Amniotic fluid—The liquid in the amniotic sac that cushions the fetus and regulates temperature in the placental environment. Amniotic fluid also contains fetal cells.
Amniotomy—Rupturing or breaking the amniotic sac (bag of waters) to permit the release of fluid.
Asphyxia—Lack of oxygen.
Deceleration—A decrease in the fetal heart rate that can indicate inadequate blood flow through the placenta.
Hypoxia—A condition characterized by insufficient oxygen in the cells of the body
Meconium—A greenish fecal material that forms the first bowel movement of an infant.
Perinatal—Referring to the period of time surrounding an infant's birth, from the last two months of pregnancy through the first 28 days of life.

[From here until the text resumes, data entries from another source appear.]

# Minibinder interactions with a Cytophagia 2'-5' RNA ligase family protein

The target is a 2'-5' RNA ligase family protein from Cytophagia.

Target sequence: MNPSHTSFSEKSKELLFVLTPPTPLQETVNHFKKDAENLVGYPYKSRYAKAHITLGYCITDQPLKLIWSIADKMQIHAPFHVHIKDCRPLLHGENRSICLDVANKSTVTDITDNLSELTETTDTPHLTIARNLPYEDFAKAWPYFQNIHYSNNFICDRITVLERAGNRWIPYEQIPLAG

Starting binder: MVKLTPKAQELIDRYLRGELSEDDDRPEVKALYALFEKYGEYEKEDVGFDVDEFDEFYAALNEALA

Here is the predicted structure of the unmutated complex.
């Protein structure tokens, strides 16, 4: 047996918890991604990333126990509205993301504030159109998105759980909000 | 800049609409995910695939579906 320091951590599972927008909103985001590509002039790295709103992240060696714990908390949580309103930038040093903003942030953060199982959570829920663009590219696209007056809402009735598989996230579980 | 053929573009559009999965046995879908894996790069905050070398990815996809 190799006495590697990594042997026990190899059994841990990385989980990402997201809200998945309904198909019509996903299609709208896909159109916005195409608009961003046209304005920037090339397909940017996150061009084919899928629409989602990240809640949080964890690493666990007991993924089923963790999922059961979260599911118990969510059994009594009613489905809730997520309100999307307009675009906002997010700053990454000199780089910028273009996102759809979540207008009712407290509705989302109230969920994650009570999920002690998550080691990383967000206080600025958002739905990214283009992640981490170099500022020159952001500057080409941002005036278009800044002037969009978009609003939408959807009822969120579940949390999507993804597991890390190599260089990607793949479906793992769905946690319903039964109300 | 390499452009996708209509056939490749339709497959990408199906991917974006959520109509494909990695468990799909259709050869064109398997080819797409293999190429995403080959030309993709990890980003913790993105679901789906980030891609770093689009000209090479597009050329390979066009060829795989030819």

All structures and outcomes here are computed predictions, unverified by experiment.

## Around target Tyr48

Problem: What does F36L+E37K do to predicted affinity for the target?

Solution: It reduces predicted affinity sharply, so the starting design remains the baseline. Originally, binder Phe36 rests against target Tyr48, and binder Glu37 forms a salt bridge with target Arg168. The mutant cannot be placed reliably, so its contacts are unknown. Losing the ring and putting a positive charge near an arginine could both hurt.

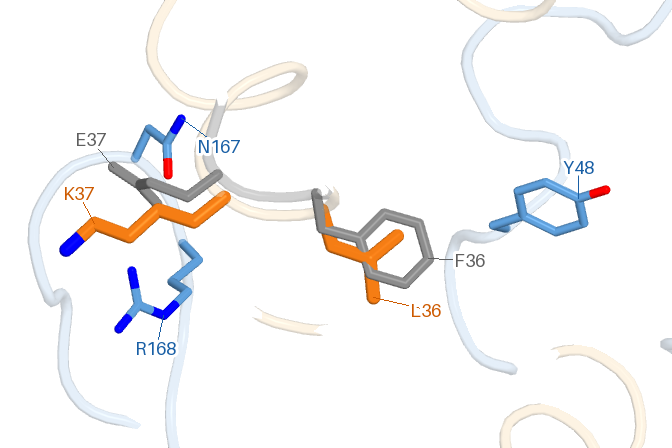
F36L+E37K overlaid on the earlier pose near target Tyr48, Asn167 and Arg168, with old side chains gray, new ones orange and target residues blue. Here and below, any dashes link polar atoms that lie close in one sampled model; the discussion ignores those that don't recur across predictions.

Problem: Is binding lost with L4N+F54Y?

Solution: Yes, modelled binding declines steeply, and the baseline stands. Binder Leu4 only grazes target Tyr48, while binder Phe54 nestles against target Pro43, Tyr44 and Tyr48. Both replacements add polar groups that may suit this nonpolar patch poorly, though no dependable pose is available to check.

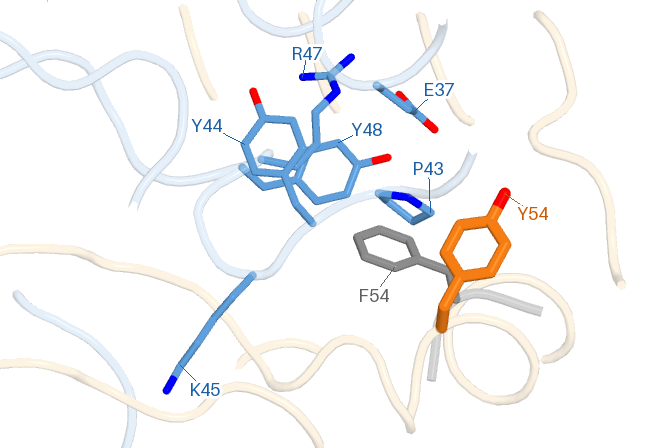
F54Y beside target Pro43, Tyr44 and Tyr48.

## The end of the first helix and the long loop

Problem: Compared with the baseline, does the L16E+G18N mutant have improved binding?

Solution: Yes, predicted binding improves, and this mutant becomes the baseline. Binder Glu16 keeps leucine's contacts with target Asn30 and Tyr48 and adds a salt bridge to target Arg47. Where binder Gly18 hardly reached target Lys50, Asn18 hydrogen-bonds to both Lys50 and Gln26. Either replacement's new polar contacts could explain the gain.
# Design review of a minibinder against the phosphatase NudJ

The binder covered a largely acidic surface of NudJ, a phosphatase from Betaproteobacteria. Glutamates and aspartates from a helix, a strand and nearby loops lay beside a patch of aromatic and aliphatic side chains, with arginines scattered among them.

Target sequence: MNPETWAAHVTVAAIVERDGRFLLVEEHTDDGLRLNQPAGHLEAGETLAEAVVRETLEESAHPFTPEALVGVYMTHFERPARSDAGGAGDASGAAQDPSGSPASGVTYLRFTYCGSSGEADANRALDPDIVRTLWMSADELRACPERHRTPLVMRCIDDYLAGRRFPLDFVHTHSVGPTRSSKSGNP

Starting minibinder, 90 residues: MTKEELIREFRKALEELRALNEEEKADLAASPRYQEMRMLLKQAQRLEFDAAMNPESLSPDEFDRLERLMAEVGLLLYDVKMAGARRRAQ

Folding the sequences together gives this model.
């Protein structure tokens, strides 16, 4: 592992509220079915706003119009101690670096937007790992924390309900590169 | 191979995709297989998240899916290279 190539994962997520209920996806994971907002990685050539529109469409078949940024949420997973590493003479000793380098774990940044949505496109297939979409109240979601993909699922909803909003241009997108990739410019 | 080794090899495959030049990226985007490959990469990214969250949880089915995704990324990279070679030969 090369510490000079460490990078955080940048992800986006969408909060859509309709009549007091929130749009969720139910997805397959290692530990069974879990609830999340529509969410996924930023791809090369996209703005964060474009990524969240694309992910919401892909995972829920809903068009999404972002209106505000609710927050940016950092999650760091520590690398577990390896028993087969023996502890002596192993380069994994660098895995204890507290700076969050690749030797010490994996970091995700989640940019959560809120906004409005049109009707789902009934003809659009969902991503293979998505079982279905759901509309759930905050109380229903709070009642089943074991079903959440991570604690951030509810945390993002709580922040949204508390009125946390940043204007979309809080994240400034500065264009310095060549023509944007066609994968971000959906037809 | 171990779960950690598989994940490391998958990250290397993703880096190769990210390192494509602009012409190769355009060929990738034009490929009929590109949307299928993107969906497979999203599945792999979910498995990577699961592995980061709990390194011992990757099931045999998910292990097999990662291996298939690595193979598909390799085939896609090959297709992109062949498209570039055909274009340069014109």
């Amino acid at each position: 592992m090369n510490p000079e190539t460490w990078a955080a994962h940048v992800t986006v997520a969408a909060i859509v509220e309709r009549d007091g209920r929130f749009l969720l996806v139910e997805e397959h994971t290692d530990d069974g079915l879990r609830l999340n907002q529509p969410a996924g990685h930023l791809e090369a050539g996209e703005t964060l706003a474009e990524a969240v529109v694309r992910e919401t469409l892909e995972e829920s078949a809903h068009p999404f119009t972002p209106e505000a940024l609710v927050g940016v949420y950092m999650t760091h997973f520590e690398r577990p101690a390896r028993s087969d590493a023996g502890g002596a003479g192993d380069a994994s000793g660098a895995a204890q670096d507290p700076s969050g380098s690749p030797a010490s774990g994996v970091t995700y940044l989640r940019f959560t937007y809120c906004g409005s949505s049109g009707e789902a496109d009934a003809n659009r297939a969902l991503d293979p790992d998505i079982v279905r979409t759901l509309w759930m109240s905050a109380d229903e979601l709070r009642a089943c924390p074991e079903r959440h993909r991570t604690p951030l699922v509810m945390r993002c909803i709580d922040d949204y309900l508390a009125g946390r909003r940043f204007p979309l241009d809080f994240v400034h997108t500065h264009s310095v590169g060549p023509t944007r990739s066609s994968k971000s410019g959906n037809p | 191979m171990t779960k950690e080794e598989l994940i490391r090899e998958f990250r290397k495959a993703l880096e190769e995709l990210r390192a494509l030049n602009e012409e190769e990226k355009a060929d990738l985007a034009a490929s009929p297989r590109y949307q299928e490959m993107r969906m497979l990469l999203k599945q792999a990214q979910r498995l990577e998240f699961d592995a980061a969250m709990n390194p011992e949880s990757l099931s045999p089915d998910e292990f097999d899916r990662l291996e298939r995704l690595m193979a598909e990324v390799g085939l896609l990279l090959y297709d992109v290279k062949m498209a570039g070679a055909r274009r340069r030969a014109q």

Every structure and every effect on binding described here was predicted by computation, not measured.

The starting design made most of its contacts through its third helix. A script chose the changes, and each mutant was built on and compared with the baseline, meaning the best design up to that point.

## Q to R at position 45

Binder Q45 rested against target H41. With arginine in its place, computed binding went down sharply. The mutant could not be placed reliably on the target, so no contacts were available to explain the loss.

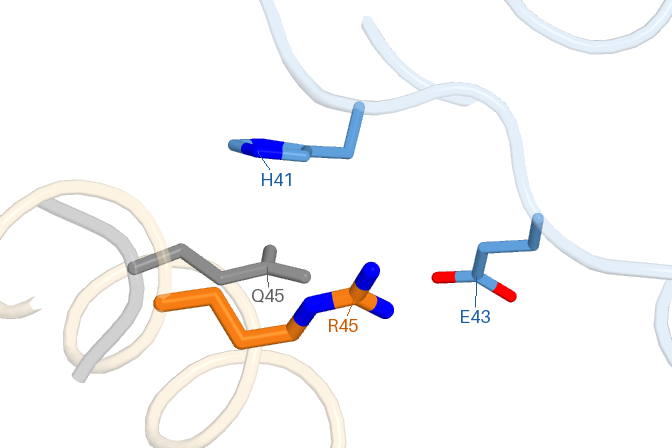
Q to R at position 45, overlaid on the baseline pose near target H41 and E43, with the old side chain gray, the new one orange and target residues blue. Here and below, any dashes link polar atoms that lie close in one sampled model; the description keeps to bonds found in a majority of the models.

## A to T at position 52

If the baby's heart rate drops very low or rises very high, this can signal a serious problem if it occurs for longer than a ten-minute period. During a contraction, the flow of oxygen (from the mother) through the placenta (to the baby) is temporarily blocked. The baby should be capable of withstanding this condition since it
is receiving sufficient oxygen between contractions. The first sign that a baby is not getting enough oxygen between contractions is often a drop in the baby's heart rate after a contraction, called a late deceleration. The baby's heart rate recovers to a normal level between contractions, only to drop again after the next contraction. This is a more subtle sign of distress. These babies will do fine if they are delivered in a short period of time following the onset of the late decelerations. Sometimes, these signs develop long before delivery is expected. In that case, a c-section may be necessary.
One of the worst indications of fetal distress, however, is a tracing that shows no variability at all. It is a flat tracing and indicates that the baby has sustained a severe assault on its central nervous system. It is not capable of responding to stimuli in its environment. The mother may report that she has experienced decreased fetal movement as the baby has only enough oxygen to keep the heart beating. It is for this reason that all pregnant women should be taught to keep track of fetal movement every day and to report any significant changes.